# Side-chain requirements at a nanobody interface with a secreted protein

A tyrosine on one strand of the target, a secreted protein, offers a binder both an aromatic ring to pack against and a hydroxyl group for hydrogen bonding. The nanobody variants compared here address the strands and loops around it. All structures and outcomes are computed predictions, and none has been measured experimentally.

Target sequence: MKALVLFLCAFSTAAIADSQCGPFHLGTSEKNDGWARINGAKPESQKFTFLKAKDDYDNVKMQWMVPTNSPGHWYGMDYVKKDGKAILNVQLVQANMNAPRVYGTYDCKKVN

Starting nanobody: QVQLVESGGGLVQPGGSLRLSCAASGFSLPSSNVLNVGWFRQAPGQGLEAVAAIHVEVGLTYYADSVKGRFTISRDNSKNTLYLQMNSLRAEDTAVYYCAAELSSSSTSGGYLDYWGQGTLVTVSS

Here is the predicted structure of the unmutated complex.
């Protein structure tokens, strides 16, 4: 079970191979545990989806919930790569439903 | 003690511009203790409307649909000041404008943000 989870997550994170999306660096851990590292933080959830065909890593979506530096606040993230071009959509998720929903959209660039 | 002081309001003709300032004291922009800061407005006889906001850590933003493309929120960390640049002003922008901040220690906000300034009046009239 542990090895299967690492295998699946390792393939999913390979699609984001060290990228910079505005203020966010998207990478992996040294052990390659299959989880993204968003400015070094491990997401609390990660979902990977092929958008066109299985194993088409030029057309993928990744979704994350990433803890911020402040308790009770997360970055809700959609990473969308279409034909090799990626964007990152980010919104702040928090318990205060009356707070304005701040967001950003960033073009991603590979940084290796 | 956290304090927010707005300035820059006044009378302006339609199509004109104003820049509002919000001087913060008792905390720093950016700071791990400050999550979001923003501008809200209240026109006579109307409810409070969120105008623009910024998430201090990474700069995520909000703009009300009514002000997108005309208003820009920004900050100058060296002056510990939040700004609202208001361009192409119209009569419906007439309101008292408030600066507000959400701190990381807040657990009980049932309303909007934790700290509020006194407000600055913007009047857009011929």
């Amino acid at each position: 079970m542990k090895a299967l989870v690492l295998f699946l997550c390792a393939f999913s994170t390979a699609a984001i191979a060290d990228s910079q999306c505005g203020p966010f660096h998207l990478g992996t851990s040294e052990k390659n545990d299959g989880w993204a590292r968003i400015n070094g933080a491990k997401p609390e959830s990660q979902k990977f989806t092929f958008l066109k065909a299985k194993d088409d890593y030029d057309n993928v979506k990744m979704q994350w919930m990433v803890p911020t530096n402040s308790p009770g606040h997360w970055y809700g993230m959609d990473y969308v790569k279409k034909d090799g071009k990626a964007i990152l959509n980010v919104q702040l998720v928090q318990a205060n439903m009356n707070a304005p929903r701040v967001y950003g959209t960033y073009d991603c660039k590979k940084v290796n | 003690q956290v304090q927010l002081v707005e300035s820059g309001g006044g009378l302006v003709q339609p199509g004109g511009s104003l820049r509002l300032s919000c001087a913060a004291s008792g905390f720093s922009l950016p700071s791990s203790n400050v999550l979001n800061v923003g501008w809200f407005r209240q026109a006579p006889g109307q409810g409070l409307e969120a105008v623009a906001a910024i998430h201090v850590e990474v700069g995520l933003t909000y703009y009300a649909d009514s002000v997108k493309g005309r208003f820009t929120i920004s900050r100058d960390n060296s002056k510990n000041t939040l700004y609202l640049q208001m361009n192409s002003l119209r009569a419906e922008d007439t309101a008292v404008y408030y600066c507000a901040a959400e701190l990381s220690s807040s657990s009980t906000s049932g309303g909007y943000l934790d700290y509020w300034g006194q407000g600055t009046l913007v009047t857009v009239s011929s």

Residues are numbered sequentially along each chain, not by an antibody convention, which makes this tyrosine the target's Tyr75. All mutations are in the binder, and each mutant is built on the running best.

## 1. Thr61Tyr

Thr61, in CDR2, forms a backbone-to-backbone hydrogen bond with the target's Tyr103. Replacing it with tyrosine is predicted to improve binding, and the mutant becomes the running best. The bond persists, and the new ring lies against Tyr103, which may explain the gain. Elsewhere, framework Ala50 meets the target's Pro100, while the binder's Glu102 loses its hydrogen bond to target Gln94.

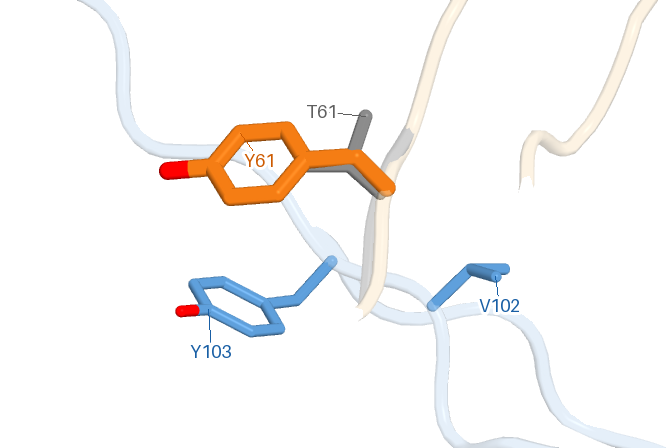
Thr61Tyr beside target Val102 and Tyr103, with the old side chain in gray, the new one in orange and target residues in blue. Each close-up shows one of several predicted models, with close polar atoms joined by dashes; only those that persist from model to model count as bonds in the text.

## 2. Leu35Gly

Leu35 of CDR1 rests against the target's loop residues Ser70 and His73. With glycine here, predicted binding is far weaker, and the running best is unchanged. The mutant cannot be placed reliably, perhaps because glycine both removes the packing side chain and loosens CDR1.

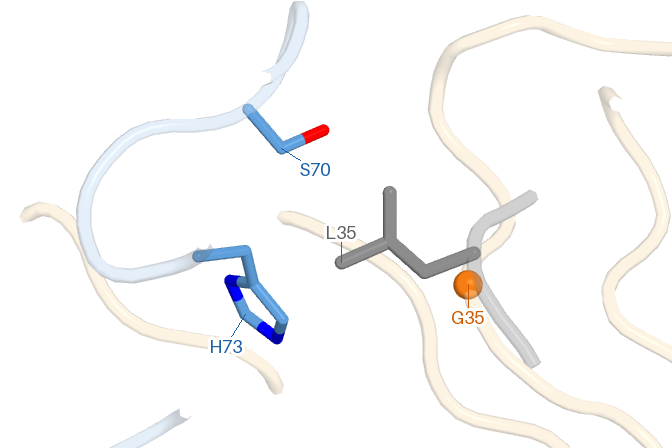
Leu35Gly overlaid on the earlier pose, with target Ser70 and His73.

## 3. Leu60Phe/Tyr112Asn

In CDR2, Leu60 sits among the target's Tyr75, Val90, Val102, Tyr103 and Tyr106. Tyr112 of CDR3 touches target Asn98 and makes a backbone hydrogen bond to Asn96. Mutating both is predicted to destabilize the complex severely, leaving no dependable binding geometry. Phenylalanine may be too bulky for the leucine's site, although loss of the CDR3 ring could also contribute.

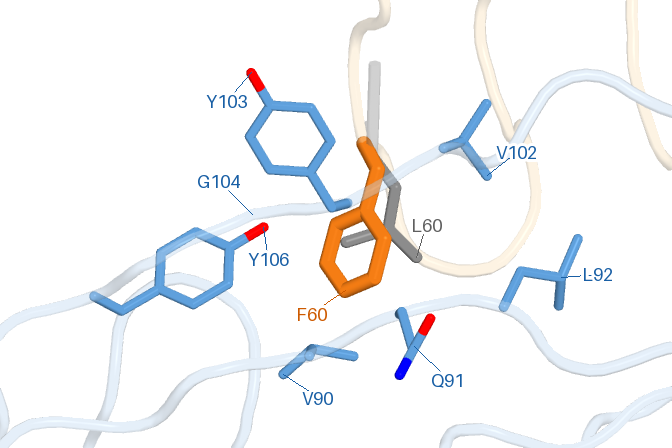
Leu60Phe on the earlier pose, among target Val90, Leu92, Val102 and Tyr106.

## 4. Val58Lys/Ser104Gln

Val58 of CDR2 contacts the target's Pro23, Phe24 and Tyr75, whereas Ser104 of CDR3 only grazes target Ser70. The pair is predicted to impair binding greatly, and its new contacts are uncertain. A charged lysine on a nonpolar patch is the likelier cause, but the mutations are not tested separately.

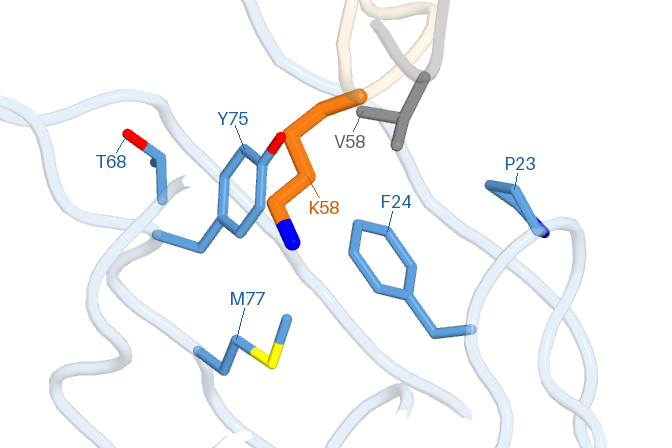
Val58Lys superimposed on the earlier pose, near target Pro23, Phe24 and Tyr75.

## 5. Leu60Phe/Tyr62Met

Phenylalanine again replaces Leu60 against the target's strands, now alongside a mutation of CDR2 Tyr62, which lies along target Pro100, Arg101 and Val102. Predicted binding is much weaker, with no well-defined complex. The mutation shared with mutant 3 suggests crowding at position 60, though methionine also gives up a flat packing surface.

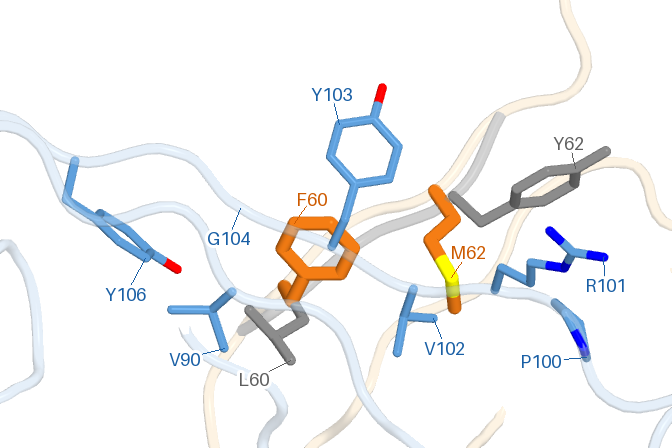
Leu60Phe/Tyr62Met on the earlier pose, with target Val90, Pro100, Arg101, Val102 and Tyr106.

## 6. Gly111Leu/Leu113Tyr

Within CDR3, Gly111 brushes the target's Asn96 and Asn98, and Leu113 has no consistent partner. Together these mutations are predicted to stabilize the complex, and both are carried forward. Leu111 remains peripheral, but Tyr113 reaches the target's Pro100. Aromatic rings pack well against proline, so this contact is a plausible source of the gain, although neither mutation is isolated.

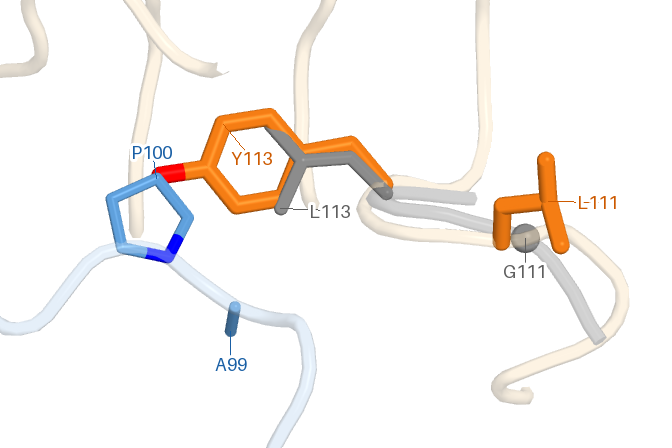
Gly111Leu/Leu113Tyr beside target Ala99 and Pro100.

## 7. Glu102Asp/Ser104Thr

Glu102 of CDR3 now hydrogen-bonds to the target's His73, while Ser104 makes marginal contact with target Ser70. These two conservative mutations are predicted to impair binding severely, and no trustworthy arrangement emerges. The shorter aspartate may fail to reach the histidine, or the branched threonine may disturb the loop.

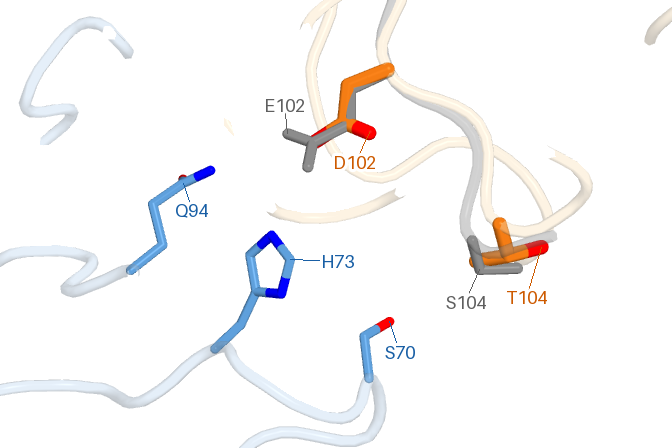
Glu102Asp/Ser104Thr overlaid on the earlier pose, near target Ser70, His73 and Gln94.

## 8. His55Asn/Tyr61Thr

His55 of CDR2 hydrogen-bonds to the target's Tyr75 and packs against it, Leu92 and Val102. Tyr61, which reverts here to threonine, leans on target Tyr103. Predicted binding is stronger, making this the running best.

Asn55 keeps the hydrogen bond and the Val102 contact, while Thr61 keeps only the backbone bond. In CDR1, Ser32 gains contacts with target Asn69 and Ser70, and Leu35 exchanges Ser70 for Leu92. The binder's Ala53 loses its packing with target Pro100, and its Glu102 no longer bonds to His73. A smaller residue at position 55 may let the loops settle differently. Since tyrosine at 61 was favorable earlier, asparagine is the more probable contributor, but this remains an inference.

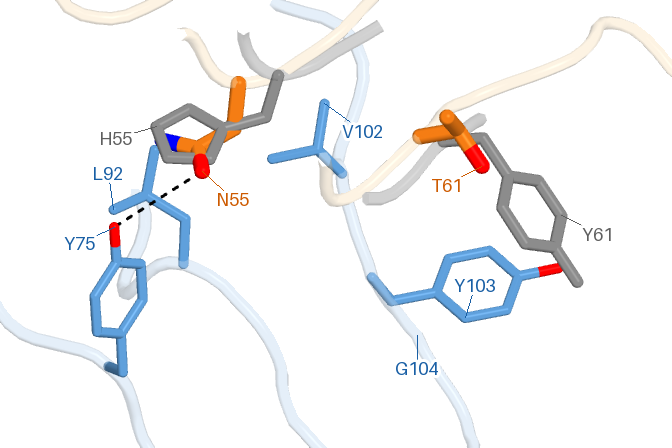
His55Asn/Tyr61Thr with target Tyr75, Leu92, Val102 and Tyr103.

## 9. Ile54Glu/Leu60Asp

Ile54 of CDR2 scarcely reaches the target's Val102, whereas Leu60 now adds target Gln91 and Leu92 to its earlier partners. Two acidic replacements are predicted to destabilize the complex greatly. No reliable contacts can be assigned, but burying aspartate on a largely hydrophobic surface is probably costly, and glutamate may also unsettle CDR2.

WHAT IS NEEDED: Could you filter the entries above for lines holding the string "overlaid" and copy them?

ANSWER TO THIS TASK:
Leu35Gly overlaid on the earlier pose, with target Ser70 and His73.
Glu102Asp/Ser104Thr overlaid on the earlier pose, near target Ser70, His73 and Gln94.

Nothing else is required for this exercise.